The collection’s history is itself the document: Zhōu’s books were burnt at arrest; his son Màolán recovered scraps and stone-inscribed them; the grandson Zhōu Jìng (周靖) compiled the 3-juǎn recension. The appended Xúnshēng pǔ is the documentary trace of a single 1615 fan-poem from Zhōu to the Bǎodìng Lǐxué scholar Lù Shànjì 鹿善繼 (1575–1636), reconstructed via Mǎ Jié’s memory and the 1634 commemorative poems by Lù, Mǎ, and Sūn Qíféng 孫奇逢 (1585–1675). Tāng Bīn 湯斌 (1627–1687) — Sūn Qíféng’s most prominent disciple and xúnfǔ Jiāngsū under Kāngxī — gave the pǔ to Zhōu Jìng for the present appendix.
The Sìkù editors’ verdict — that the collection’s shíyī (ten-percent) surviving must be preserved as evidence of Zhōu’s qìjié (energy-and-virtue) — is the strongest preservation argument the editors make for any of the late-Míng martyr collections.
Date bracket: 1613 (jìnshì) — 1626 (death). CBDB 33215 confirms 1584–1626.
Translations and research
- Míng shǐ j. 245 — Zhōu Shùn-chāng main biography.
- Zhāng Pǔ 張溥, Wǔ-rén-mù bēi-jì 五人墓碑記 — the locus classicus, anthologized in most modern gǔ-wén anthologies.
- Charles O. Hucker, “Su-chou and the Agents of Wei Chung-hsien, 1626,” in Two Studies on Ming History, Michigan Papers in Chinese Studies no. 12 (1971): 41–83 — the standard Western-language treatment.
- John W. Dardess, Blood and History in China: The Donglin Faction and Its Repression, 1620–1627. Honolulu: UHP, 2002 — extensive treatment of the Zhōu Shùn-chāng arrest.
- L. Carrington Goodrich and Chaoying Fang, eds., Dictionary of Ming Biography 1368–1644. New York: Columbia UP, 1976: entry on Zhōu Shùn-chāng.
- Frederic Wakeman, The Great Enterprise — context.
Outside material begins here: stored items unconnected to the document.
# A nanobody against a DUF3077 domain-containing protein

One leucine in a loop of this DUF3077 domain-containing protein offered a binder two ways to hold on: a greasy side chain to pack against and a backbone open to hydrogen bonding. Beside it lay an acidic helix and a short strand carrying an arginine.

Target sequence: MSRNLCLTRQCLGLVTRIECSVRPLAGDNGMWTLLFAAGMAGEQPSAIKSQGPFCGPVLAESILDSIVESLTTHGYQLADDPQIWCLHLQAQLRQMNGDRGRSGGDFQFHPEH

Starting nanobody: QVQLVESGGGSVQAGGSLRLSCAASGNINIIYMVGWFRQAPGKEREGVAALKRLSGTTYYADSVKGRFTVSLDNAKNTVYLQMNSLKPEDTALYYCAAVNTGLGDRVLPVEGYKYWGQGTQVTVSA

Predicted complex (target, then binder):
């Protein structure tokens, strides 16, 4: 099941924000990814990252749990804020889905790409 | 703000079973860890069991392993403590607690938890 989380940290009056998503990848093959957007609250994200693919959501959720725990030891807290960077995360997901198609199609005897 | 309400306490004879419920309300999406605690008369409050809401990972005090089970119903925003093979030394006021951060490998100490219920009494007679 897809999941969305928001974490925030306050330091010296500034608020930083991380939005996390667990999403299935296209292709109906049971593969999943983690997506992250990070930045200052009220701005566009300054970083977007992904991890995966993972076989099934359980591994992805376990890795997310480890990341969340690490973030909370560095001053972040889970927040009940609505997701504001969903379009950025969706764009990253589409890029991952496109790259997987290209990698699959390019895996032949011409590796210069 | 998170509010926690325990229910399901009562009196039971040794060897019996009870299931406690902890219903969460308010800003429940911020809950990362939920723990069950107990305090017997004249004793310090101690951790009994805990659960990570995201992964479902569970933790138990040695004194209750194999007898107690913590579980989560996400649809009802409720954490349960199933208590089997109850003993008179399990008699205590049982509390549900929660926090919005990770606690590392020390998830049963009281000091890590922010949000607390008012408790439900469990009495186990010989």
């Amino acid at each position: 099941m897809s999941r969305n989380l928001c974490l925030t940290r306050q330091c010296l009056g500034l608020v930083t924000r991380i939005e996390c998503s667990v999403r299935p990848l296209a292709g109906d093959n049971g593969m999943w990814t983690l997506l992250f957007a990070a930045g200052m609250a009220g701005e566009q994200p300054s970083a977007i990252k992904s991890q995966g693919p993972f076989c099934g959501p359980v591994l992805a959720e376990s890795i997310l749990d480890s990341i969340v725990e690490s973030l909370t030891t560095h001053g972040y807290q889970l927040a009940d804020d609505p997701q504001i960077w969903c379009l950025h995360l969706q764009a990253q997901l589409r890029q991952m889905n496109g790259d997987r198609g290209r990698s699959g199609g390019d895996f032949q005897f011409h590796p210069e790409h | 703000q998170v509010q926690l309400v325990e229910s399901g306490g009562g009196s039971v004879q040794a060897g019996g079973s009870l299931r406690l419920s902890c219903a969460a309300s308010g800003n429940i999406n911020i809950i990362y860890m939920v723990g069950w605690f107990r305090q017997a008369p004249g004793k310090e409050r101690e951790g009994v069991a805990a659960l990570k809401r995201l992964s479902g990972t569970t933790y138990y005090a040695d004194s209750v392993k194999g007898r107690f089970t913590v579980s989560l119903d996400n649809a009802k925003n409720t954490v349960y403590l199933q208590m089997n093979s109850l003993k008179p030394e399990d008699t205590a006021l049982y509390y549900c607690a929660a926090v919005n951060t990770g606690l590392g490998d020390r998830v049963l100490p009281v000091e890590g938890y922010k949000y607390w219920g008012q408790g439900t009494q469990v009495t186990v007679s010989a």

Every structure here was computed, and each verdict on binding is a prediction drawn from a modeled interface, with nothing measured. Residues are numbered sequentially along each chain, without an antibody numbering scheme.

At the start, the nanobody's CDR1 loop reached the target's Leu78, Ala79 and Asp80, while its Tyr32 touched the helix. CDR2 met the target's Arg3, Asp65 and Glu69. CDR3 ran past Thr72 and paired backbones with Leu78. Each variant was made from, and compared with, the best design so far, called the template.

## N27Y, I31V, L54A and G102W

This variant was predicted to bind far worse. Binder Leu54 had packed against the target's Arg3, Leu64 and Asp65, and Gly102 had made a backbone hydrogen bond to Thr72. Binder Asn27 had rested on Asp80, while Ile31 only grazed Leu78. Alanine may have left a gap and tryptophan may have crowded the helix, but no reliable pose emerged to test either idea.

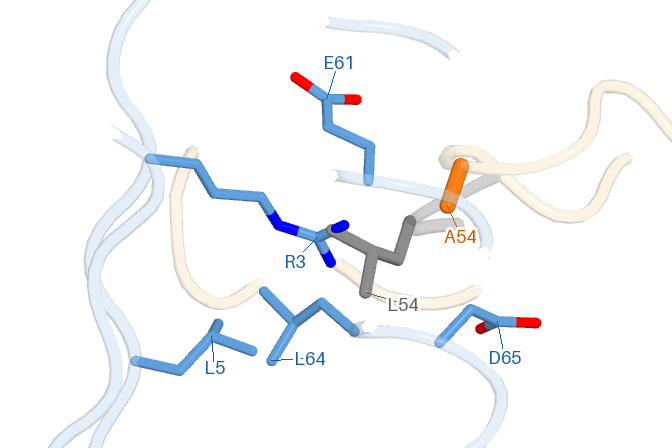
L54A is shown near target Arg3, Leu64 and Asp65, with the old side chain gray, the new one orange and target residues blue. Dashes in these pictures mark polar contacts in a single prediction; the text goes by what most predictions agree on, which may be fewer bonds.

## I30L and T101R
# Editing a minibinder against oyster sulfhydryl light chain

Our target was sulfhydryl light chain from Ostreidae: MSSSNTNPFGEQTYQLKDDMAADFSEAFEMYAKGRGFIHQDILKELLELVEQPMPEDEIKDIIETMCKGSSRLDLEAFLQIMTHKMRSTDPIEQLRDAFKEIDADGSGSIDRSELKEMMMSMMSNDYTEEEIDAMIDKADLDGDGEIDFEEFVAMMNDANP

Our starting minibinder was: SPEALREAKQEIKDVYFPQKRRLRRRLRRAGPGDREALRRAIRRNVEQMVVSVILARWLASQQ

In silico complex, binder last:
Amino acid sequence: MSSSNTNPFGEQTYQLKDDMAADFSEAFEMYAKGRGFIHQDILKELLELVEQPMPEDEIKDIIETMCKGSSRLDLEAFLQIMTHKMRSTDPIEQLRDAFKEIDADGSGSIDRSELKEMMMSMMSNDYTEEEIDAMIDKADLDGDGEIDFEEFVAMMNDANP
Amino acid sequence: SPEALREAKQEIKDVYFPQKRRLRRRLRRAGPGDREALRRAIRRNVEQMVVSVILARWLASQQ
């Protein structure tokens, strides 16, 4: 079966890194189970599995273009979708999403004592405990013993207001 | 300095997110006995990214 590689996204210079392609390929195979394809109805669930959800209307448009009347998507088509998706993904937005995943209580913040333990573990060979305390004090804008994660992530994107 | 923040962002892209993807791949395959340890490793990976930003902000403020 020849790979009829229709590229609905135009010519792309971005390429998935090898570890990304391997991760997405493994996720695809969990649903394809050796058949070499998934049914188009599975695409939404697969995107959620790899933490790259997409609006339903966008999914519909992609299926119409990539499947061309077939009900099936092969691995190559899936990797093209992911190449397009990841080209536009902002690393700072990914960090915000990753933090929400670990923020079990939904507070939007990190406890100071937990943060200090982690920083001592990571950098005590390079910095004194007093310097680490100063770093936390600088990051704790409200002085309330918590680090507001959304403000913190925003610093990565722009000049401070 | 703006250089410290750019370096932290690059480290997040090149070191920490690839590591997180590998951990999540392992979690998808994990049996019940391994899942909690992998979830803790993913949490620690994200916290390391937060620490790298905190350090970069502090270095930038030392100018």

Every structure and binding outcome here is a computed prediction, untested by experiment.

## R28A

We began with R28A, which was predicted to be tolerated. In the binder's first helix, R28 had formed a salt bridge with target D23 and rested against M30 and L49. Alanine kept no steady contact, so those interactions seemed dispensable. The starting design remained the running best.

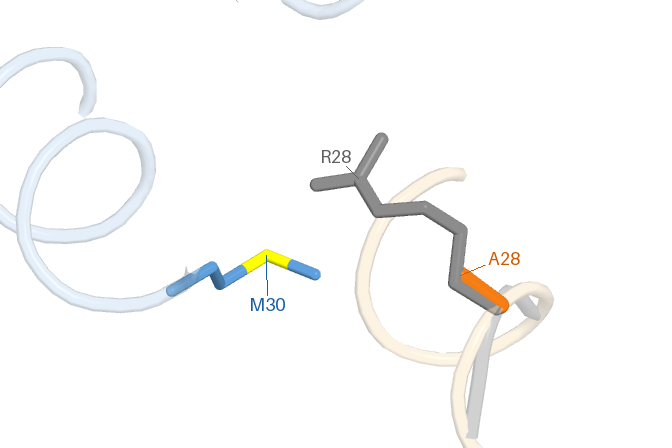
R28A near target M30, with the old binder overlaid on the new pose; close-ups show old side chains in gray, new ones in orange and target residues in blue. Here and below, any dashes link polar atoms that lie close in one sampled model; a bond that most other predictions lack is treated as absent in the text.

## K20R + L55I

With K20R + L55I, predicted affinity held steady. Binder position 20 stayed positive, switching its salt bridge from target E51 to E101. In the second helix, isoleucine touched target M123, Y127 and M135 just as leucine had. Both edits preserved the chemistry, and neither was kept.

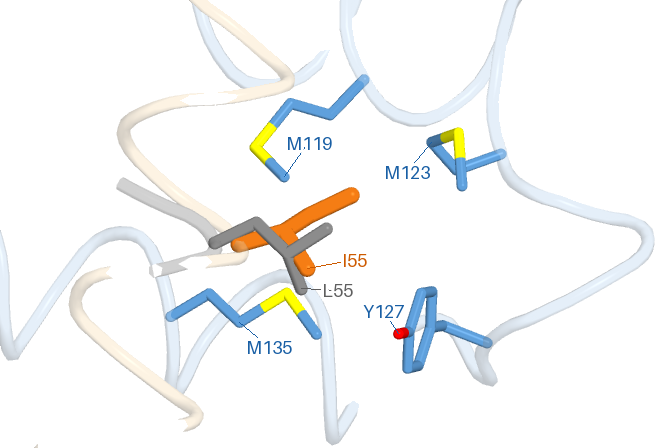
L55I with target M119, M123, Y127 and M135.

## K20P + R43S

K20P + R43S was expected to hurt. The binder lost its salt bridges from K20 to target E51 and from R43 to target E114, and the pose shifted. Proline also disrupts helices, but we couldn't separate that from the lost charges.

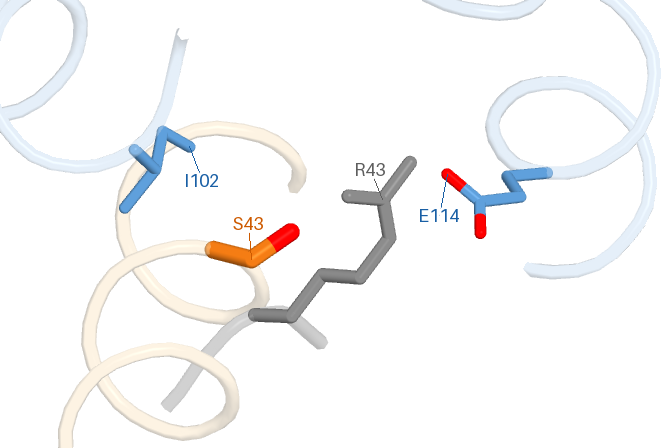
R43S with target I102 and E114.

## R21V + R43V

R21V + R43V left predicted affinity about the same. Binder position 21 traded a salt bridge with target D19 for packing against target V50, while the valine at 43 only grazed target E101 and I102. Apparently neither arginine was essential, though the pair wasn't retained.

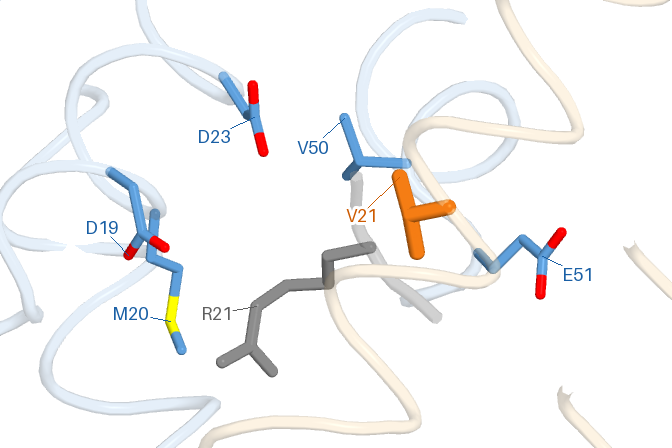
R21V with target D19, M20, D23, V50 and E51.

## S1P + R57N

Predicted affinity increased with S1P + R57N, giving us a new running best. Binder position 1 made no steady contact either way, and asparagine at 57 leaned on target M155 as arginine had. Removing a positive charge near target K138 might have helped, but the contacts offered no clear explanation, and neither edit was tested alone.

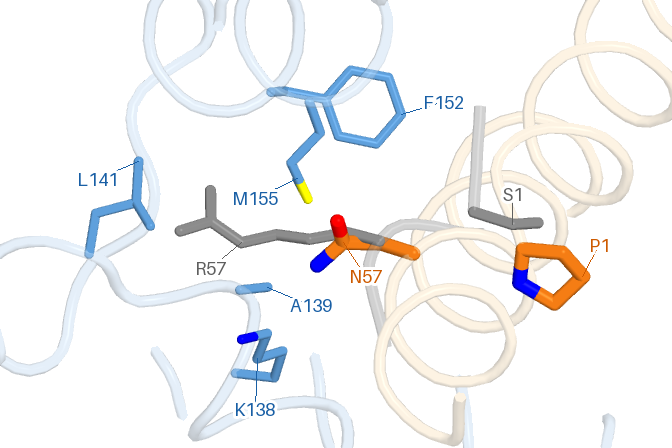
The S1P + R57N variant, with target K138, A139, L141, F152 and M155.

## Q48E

- Wilkinson, Chinese History: A New Manual, §28.
Other points of interest
The collection is one of the most striking jìnyú (ash-remnant) recoveries in the Chinese bibliographical tradition: the original manuscripts were destroyed by a friend at the moment of arrest to destroy evidence; the recovery was a two-generation effort by son and grandson. The episode is one of the most-cited documentary witnesses to late-Míng anti-yǎndǎng (eunuch-faction) literature, second only to Zuǒ Guāngdǒu 左光斗 in martyrology weight. The Xúnshēng pǔ appendix is itself remarkable as a jiārì (added-day) memorial cross-generational tribute mediated by Sūn Qíféng (the great Lǐxué survivor of the MíngQīng transition) and Tāng Bīn (a generation later).